Teachers worry about the summer slide. Students often lose academic muscle in June and July and then need August and September to tone up again. This is why many middle and high school teachers assign summer work, which most students let slide all summer until the week before school starts again.
Perhaps a more effective summer-time approach to academics is to grow readers. Kids who read have advantages. Reading develops imagination and logical thinking. It improves writing, increases knowledge, enlarges understanding, and develops empathy.
Some kids need no help in becoming passionate readers who wonder and question and predict as they read and who make inferences and life connections that go beyond the page. But some kids need help. How can you coach parents to help reluctant readers move into greater engagement with reading? Here are some tips to pass on to parents:
- Schedule an eye exam. If a kid is resistant to reading it might be because words look fuzzy or letters jump around on the page or lines of text weave. Kids grow and change quickly, and so can their eyes.
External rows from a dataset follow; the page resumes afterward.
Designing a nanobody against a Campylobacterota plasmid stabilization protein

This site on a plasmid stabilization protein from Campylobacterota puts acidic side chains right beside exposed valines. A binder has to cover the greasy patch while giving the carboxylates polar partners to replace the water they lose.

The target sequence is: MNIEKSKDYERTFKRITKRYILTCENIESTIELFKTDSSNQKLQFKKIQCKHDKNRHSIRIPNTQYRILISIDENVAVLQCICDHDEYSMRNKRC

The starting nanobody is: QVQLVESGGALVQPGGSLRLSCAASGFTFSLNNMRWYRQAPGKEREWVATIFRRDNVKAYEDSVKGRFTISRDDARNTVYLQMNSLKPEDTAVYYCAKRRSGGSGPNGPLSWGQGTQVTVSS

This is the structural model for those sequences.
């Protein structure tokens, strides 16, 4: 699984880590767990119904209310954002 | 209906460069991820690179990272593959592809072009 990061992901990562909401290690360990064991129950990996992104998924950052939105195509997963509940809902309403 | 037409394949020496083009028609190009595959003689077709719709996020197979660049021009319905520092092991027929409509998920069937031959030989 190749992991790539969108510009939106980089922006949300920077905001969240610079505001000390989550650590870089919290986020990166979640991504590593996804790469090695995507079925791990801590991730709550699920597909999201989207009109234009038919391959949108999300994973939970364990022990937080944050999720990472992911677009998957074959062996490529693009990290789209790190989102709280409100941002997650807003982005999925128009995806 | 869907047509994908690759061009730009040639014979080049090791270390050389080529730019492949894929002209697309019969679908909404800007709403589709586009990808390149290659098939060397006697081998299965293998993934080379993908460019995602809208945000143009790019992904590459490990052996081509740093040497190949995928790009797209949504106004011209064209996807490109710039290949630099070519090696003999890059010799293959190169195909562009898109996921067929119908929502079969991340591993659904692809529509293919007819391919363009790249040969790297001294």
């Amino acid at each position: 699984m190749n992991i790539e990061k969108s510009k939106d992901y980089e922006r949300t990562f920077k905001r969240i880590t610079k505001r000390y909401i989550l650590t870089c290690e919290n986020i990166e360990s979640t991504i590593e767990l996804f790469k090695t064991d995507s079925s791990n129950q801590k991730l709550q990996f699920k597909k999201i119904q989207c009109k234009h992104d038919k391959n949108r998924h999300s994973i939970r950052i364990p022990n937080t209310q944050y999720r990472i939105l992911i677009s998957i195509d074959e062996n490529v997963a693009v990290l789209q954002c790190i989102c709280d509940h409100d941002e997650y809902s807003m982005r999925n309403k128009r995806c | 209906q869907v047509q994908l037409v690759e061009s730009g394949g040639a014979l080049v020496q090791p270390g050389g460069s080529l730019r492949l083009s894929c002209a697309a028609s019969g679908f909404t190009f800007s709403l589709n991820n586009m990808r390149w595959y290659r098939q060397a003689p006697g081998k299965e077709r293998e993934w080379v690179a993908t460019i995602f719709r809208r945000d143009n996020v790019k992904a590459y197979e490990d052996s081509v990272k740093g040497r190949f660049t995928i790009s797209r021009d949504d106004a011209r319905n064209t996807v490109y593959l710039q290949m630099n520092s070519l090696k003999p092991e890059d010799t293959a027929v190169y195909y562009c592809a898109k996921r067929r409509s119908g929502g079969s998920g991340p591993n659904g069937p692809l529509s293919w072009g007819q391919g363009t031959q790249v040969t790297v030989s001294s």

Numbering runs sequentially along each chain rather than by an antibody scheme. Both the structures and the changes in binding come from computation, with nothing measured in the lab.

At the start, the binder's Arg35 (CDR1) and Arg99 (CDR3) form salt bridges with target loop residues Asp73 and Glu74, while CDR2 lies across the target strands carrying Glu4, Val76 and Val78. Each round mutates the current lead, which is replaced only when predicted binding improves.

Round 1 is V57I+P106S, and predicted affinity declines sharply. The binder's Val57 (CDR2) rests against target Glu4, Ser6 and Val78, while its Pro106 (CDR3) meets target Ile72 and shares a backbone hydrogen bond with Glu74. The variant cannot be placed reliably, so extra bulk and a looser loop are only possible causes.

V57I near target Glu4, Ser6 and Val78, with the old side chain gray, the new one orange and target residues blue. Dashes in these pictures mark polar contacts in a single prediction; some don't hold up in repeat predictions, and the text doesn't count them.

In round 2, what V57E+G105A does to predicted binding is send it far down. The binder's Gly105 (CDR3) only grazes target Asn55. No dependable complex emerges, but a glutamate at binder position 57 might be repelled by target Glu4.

- Build a reading community. Read what your kids read and then ask them questions—not in the form of a comprehension quiz, but as a real inquiry: I was trying to figure out what I would have said if I had been in that situation. What would you have said?
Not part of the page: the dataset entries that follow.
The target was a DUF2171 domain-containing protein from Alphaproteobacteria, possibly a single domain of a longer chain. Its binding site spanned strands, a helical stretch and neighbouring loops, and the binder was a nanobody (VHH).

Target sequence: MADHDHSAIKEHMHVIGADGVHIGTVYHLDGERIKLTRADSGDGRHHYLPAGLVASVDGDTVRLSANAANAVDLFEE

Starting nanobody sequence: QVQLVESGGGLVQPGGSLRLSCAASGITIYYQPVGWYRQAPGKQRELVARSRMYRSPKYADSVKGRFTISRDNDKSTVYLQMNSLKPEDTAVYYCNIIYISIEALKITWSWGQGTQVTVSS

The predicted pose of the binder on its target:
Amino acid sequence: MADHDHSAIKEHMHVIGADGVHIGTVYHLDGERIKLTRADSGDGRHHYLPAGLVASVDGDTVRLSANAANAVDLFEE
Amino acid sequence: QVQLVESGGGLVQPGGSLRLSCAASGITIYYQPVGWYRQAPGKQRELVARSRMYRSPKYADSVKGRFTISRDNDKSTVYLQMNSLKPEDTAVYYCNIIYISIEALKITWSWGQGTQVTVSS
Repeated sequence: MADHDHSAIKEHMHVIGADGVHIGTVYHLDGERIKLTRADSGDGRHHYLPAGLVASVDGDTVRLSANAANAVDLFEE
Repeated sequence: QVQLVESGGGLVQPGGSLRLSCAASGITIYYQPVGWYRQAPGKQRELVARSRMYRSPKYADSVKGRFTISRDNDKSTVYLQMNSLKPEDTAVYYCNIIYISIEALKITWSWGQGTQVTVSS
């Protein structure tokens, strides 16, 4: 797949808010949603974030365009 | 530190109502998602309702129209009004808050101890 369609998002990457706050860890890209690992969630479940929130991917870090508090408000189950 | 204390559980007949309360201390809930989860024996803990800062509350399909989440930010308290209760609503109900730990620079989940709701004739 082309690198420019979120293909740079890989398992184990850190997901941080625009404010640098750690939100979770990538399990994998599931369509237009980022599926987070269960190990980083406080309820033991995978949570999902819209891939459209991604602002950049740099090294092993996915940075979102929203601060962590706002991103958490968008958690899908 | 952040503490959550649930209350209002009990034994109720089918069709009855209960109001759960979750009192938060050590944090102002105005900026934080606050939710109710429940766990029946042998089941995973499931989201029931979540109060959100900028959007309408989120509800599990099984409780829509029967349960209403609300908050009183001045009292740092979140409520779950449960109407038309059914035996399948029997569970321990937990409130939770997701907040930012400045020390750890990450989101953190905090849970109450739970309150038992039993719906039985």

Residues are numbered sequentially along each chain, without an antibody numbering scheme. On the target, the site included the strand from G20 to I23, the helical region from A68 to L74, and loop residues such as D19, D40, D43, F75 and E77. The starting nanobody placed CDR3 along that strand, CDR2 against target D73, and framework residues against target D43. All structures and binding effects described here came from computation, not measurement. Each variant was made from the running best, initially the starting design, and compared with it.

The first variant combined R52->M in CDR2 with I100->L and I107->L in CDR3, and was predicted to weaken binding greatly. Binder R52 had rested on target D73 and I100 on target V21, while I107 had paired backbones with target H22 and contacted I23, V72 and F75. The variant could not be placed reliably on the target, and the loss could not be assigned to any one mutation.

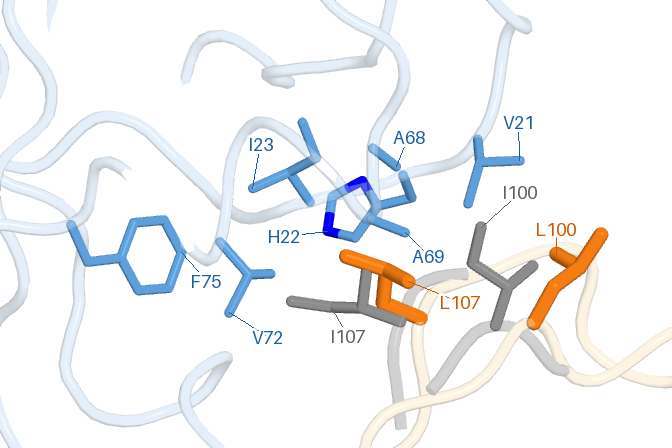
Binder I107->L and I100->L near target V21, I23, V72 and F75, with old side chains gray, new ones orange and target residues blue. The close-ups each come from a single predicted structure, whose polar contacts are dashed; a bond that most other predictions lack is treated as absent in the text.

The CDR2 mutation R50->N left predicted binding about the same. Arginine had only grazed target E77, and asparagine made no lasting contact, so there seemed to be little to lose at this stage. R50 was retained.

- Capitalize on impoverished environments. In bathrooms and bedrooms and vans and waiting rooms, subtract digital devices and add books. Tell a kid at bedtime: It’s time for your lights to be out, but I suppose if you want, you could read for twenty minutes.
- Ritualize reading time. Some schools use a DEAR (Drop Everything and Read) program. At DEAR time, students and all staff, stop right in the middle of the school day and read at the same time. Try this at home. I grew up with reading suppers. Every few weeks my mom would announce one, and we’d all show up at the supper table with a book. Reading, we could tell, was a treat.
- Flex with the kid. Don’t insist on a list of classics or on books you would like to read. Follow the interests and learning styles of the reader—books with visuals, books about skateboards, fiction or nonfiction. Tantalize reluctant readers by reading the first few chapters aloud and then handing the book over. And remember that this is leisure reading, not school, so let kids abandon books they don’t like, skip boring parts, and peek at conclusions.
Following these tips can help kids avoid the summer slide and come back to school with minds full of ideas and a sense of themselves as readers.